By Charles R. Knight [Public domain], via Wikimedia CommonsThere’s no type of extinct mammalian megafauna we like better than the giant beaver. Most specimens of the giant beaver, an extinct Pleistocene rodent found throughout North America that approached the size of a black bear, are considered Castoroides ohioensis. Now, scientists have proposed a new species of giant beaver, Castoroides dilophidus, based on skulls found in Florida.
This new species lived during the Late Pleistocene and is limited, so far, to Florida and surrounding states. It is distinguished from C. ohioensis by several cranial characteristics as well as the presence of a divided lophid on two teeth, the lower fourth premolar and upper third molar (hence the species name dilophidus). An earlier named species, C. leiseyorum, thought to be restricted to the Early Pleistocene, is now also subsumed into C. dilophidus as a junior synonym.
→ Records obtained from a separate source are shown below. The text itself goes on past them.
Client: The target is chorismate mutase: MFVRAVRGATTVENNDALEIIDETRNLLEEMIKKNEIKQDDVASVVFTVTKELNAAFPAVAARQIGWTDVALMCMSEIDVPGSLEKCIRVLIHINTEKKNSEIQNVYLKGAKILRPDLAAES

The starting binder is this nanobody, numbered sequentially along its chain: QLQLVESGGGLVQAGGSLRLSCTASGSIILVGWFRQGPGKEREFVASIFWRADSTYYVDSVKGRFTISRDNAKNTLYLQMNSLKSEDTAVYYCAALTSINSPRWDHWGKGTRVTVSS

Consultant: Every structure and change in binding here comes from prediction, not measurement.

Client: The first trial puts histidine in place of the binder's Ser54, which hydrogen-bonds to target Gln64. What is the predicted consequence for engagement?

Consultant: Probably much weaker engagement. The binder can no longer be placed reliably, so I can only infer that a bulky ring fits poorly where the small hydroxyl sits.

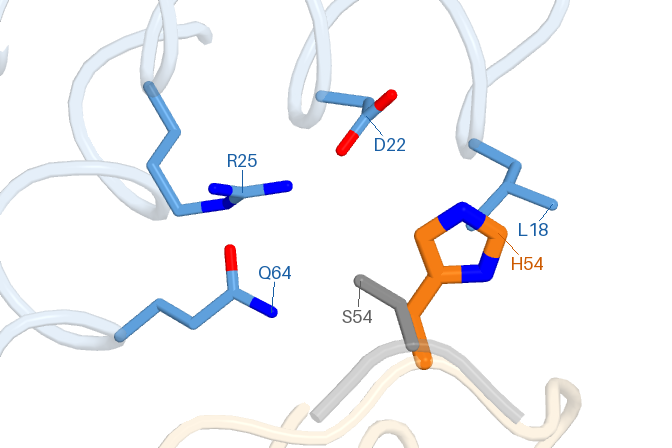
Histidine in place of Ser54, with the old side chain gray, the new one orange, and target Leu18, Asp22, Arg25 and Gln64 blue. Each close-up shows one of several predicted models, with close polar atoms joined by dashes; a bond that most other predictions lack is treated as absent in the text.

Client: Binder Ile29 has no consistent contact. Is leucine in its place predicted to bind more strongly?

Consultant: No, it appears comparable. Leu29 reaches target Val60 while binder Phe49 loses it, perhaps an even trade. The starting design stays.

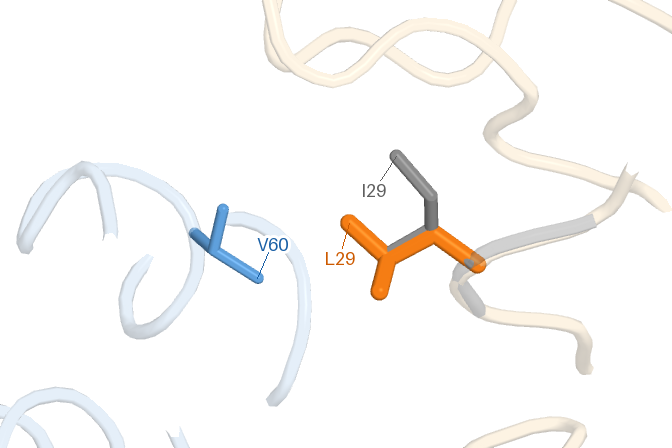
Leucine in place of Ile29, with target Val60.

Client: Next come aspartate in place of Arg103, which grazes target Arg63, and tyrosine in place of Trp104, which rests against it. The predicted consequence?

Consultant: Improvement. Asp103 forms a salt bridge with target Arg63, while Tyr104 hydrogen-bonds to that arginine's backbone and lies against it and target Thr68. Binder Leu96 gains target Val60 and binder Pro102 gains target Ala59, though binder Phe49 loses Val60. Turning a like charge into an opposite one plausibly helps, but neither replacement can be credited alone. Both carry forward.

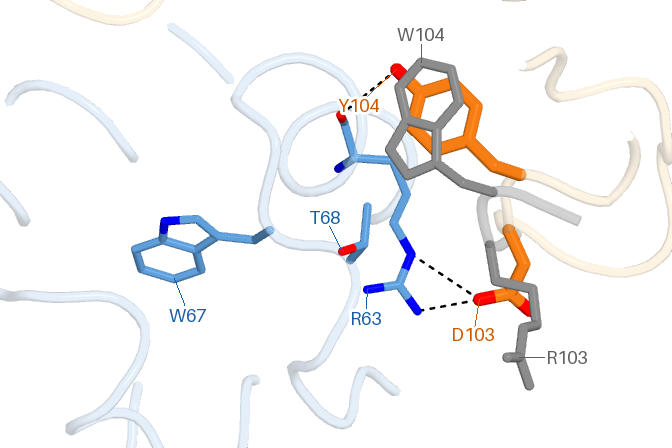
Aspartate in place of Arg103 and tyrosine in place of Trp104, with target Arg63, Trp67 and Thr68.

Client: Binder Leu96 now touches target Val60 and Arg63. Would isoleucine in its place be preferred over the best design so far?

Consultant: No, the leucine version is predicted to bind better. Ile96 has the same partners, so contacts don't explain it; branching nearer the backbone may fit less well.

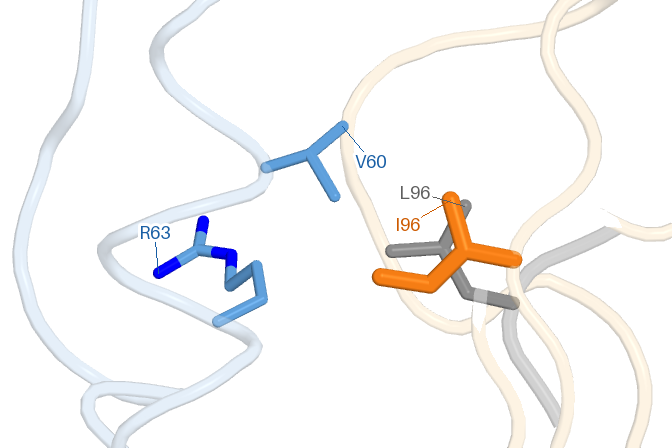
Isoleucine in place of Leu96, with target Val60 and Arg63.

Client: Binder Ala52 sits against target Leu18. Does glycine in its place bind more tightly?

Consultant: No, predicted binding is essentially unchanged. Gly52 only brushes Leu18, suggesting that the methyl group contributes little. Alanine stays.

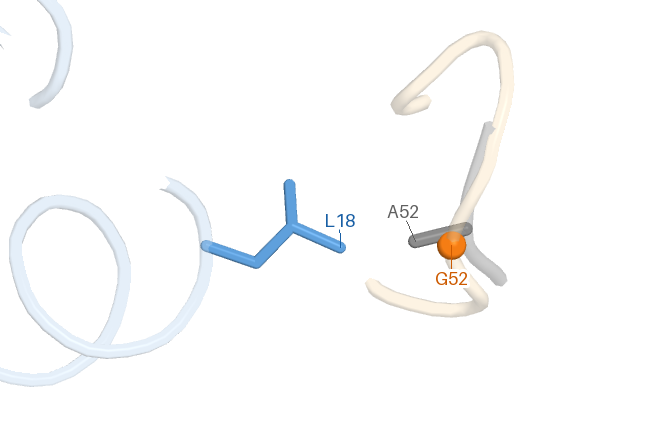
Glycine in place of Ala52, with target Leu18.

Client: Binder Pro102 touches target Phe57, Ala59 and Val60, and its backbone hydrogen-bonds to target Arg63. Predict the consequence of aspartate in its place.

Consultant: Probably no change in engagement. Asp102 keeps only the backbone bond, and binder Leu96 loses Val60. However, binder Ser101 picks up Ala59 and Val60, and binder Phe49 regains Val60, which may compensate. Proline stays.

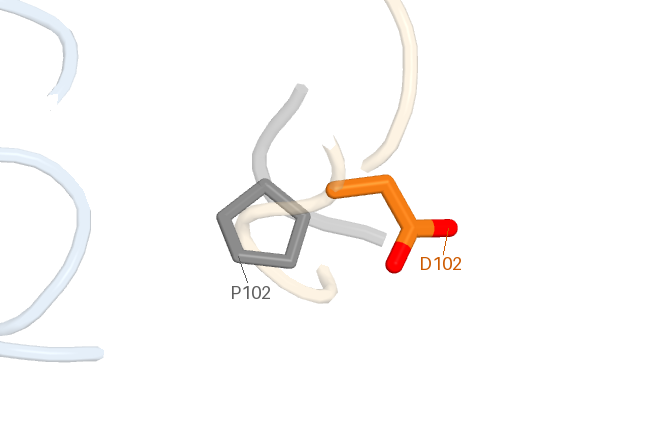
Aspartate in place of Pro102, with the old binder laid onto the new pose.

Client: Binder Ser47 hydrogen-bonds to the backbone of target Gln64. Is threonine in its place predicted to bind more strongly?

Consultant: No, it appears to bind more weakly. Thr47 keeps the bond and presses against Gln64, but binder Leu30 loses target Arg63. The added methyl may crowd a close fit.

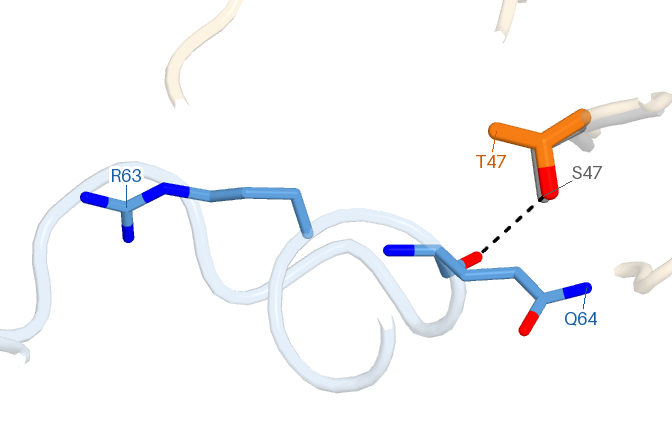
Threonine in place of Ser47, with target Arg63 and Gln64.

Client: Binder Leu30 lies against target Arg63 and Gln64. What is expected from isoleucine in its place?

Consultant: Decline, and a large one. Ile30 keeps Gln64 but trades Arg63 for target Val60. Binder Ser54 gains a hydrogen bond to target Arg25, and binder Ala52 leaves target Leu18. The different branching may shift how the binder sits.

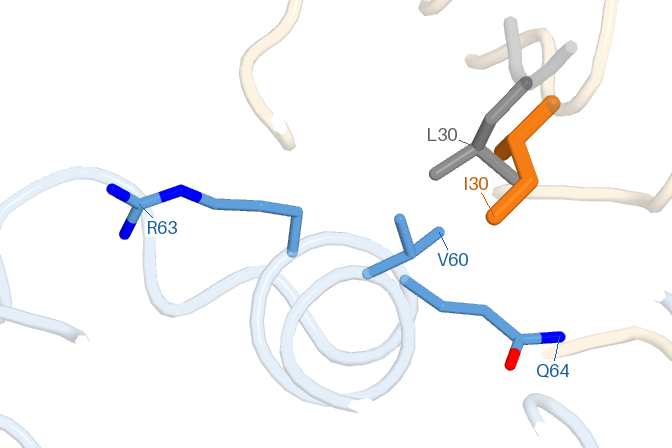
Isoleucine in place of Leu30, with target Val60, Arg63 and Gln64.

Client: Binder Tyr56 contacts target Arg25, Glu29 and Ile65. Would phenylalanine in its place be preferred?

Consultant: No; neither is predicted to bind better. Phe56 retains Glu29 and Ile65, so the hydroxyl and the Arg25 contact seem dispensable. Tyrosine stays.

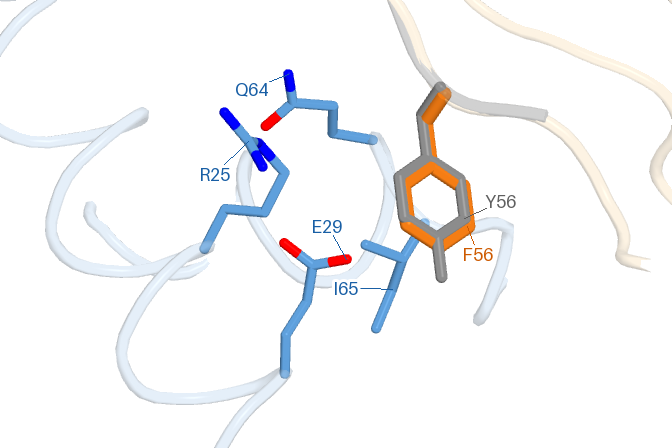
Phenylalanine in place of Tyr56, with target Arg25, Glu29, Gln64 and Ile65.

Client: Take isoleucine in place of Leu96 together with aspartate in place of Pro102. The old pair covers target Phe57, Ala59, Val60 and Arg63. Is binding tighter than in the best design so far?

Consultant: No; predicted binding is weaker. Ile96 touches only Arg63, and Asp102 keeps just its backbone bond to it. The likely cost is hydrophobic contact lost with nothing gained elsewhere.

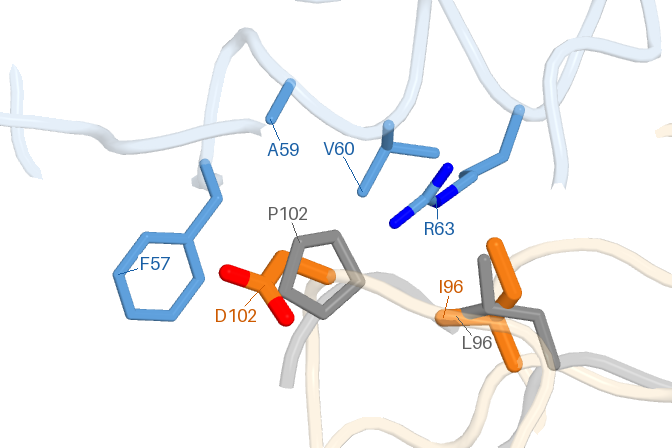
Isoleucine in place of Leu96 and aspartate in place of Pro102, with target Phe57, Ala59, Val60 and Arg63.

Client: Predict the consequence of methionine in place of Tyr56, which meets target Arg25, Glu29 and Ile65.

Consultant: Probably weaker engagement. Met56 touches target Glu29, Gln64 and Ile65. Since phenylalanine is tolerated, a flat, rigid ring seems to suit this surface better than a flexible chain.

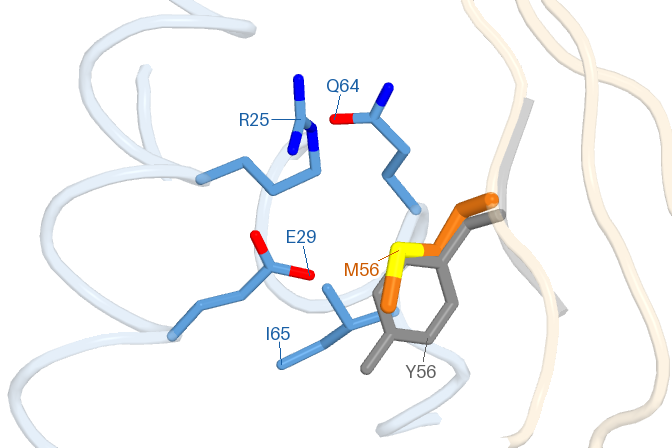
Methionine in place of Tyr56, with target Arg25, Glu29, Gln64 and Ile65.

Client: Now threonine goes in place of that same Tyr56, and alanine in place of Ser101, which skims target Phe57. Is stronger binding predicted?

Some interesting issues regarding the collection and curation of fossils pop up. One of the skulls used to define the new species “is housed in a private collection, but a high fidelity cast is in the UF [University of Florida] collection. Furthermore, the owner of the original specimen has agreed to make it available for study to other workers.” (Hulbert et al. 2014:29). The owner is unnamed. They also discuss in detail casts of a giant beaver skull sold by the company Bone Clones that “likely reside in a number of museum collections” (Hulbert et al. 2014:38). This specimen, which the company labels C. ohioensis, also has characteristics of C. dilophidus. It appears that the original fossil has dilophidus traits, but when the fossil was restored, missing parts were reconstructed using ohioensis (and modern beaver) as references. Hulbert and colleagues were able to solve this puzzle by speaking with the original collector and the person who did the restoration, both of whom are unnamed, but the actual fossil “is now in a private collection and not available for study.” (Hulbert et al. 2014:38). The authors have tried to make the best of an awkward situation by documenting as thoroughly as possible these mystery fossils.
Reference:
Hulbert, Richard C., Jr., Andreas Kerner, and Gary S. Morgan
2014 Taxonomy of the Pleistocene Giant Beaver Castoroides (Rodentia: Castoridae) From the Southeastern United States. Bulletin of the Florida Museum of Natural History 53(2):26–43.